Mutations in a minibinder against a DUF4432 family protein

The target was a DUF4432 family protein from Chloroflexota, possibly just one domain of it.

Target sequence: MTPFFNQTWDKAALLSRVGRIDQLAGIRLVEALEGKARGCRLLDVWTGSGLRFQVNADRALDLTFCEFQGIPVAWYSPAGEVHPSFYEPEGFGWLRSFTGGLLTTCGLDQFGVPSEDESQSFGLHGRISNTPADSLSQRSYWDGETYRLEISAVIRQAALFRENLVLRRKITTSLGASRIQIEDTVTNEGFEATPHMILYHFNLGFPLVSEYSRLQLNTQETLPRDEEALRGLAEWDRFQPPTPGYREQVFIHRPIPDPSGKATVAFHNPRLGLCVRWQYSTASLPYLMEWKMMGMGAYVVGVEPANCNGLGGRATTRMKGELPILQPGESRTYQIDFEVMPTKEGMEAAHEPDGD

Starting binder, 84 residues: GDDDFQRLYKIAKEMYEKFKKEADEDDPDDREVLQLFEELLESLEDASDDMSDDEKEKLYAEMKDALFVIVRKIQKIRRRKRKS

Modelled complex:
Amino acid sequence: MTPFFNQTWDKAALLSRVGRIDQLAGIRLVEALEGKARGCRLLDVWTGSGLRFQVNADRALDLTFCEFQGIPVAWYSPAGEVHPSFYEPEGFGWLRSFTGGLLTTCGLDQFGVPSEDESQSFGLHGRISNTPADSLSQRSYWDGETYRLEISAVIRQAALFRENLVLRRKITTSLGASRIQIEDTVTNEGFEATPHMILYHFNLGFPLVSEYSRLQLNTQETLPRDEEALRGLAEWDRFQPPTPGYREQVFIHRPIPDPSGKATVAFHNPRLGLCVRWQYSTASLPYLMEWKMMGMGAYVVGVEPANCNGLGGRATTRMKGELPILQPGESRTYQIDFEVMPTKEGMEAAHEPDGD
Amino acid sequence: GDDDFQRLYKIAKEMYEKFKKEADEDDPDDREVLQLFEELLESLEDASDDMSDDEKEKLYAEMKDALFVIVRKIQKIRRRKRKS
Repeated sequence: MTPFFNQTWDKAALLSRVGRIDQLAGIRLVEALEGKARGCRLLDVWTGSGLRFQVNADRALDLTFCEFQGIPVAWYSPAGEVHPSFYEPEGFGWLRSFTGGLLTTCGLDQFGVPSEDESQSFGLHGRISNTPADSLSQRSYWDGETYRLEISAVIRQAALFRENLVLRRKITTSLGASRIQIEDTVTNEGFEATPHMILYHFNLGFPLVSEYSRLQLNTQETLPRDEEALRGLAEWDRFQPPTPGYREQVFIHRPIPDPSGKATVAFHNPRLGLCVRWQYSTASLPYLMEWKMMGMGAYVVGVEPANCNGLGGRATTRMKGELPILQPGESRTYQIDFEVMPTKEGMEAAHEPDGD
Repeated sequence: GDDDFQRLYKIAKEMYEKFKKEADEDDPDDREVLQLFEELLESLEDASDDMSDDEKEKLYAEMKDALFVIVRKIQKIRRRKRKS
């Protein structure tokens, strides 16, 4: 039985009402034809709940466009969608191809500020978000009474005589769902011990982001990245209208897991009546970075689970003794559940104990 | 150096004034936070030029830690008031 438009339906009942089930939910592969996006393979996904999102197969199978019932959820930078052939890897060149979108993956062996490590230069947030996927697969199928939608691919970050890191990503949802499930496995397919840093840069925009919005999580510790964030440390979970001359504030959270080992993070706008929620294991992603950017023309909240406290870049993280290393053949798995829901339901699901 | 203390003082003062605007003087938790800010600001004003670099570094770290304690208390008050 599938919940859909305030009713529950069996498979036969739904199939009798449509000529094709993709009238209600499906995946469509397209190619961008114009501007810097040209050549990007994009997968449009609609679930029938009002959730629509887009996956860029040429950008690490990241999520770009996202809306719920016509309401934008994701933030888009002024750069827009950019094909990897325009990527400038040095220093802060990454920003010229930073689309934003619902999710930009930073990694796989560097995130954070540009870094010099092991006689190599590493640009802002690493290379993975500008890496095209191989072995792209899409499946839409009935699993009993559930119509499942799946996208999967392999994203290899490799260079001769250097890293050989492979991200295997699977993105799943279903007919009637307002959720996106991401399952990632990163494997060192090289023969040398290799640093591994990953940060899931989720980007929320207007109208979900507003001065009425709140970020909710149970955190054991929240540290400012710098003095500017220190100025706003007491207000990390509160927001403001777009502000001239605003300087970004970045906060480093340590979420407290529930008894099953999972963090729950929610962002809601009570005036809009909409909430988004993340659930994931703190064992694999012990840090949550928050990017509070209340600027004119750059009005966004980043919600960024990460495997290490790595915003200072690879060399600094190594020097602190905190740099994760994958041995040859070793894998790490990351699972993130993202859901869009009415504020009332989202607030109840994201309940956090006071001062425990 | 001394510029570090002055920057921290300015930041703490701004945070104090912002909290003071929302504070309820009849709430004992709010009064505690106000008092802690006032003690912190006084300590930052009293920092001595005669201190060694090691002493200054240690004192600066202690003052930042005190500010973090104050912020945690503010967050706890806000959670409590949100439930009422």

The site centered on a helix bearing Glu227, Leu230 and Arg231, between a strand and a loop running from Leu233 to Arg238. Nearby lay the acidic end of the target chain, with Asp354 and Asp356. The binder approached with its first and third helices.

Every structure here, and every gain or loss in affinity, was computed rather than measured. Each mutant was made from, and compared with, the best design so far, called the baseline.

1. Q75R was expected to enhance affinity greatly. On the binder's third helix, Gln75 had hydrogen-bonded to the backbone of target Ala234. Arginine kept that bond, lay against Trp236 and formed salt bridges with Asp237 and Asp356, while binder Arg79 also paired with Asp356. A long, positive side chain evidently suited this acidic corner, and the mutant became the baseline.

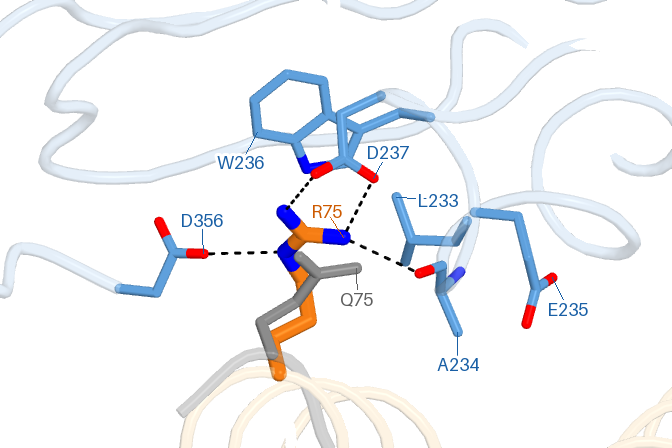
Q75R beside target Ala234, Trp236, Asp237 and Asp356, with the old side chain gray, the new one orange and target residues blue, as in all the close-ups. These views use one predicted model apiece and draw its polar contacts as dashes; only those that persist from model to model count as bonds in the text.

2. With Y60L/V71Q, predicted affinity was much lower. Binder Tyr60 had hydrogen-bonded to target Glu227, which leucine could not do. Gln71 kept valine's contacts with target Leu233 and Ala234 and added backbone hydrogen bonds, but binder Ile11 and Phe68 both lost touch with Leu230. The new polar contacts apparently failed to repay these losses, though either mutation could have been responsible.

◇ ◇ ◇

• _REQUIRED WORK_
Please return each line of the listing above that contains "residues".

• _TASK SOLUTION_
Starting binder, 84 residues: GDDDFQRLYKIAKEMYEKFKKEADEDDPDDREVLQLFEELLESLEDASDDMSDDEKEKLYAEMKDALFVIVRKIQKIRRRKRKS
Q75R beside target Ala234, Trp236, Asp237 and Asp356, with the old side chain gray, the new one orange and target residues blue, as in all the close-ups. These views use one predicted model apiece and draw its polar contacts as dashes; only those that persist from model to model count as bonds in the text.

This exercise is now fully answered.